======== RECORDS FOR THE EXERCISE ========

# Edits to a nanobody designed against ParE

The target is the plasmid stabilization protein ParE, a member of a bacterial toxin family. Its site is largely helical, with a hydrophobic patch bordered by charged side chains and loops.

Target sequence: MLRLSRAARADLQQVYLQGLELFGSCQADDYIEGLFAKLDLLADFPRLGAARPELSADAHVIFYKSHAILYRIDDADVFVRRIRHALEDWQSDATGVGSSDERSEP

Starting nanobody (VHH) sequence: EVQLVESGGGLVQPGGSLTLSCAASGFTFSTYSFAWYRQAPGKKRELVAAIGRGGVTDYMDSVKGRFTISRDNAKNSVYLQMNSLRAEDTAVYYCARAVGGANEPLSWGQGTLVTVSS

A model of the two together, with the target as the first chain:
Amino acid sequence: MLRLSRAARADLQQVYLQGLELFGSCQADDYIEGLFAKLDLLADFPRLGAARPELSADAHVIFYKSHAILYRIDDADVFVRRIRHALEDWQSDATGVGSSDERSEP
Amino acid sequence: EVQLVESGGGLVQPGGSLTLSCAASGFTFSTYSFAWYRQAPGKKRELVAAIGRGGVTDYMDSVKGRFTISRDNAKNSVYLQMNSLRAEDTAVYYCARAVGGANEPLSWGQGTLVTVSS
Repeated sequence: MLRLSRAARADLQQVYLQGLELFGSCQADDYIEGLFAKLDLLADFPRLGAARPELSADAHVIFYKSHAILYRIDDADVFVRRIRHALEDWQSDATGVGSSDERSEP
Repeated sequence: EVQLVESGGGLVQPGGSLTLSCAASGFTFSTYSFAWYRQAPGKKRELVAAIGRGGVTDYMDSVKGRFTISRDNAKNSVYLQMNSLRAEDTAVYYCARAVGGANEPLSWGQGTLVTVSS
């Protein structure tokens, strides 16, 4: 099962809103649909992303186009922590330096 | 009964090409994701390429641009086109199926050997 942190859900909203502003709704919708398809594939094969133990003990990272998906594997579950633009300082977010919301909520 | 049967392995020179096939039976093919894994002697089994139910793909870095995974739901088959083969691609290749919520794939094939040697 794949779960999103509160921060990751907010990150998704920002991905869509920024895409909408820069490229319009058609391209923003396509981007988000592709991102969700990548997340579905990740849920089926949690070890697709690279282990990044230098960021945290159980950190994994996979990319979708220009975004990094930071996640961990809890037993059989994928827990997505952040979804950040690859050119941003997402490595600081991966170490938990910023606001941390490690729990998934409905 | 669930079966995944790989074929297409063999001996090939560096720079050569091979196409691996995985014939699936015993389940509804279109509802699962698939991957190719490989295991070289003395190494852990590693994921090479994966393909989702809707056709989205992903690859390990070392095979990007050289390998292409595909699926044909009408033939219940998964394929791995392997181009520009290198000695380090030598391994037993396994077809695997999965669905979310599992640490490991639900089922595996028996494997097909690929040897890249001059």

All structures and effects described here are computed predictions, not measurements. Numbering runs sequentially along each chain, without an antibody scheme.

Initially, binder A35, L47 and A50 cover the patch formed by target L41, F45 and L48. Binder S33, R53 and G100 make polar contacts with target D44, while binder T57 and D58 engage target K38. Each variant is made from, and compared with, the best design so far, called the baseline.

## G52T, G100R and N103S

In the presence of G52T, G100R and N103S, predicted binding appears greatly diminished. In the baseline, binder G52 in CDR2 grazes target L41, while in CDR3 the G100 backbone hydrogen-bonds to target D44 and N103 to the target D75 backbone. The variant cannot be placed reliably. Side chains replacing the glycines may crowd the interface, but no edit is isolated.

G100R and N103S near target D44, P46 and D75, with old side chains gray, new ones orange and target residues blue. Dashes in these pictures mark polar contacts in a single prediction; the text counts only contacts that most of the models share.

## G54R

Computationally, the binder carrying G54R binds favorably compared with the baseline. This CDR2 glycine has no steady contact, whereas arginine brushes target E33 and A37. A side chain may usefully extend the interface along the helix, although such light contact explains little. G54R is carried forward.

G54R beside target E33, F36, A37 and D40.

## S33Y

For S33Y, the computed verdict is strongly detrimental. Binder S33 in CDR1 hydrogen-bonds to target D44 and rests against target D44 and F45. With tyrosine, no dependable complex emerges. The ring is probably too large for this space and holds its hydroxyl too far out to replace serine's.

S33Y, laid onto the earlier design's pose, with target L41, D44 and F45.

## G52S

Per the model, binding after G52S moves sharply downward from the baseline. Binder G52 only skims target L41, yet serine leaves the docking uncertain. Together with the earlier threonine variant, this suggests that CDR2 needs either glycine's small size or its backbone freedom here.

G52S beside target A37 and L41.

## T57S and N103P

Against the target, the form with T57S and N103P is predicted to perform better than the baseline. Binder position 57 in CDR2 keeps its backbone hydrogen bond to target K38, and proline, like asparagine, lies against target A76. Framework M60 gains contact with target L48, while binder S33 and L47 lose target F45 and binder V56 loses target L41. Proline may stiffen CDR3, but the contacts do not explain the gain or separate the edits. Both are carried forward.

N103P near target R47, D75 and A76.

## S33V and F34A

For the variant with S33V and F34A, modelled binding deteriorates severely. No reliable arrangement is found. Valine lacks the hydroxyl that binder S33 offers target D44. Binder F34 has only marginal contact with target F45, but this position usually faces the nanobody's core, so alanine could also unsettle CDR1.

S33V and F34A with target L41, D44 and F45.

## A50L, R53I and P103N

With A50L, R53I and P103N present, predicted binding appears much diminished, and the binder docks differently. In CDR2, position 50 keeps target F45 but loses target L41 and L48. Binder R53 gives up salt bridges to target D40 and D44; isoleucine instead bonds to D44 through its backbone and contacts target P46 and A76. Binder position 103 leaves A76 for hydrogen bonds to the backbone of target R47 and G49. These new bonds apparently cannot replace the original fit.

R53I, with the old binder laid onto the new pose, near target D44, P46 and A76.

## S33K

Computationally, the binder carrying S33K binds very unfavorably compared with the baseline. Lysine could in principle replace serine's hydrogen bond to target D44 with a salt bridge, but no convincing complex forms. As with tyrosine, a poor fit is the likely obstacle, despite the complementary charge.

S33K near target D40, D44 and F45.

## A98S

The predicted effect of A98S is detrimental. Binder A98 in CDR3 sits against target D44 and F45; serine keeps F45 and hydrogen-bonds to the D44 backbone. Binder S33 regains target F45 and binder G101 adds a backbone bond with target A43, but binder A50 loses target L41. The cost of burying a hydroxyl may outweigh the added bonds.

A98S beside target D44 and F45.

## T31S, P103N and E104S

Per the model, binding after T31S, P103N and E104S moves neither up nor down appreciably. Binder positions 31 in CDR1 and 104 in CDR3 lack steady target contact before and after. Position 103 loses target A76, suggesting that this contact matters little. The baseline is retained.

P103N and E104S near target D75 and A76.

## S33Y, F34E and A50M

========

From the entries above, restate word for word the lines from the line containing "S33Y, laid onto" to the line containing "## S33V and F34A", both ends included, and nothing more.

*REPLY TO THE TASK*.
S33Y, laid onto the earlier design's pose, with target L41, D44 and F45.

## G52S

Per the model, binding after G52S moves sharply downward from the baseline. Binder G52 only skims target L41, yet serine leaves the docking uncertain. Together with the earlier threonine variant, this suggests that CDR2 needs either glycine's small size or its backbone freedom here.

G52S beside target A37 and L41.

## T57S and N103P

Against the target, the form with T57S and N103P is predicted to perform better than the baseline. Binder position 57 in CDR2 keeps its backbone hydrogen bond to target K38, and proline, like asparagine, lies against target A76. Framework M60 gains contact with target L48, while binder S33 and L47 lose target F45 and binder V56 loses target L41. Proline may stiffen CDR3, but the contacts do not explain the gain or separate the edits. Both are carried forward.

N103P near target R47, D75 and A76.

## S33V and F34A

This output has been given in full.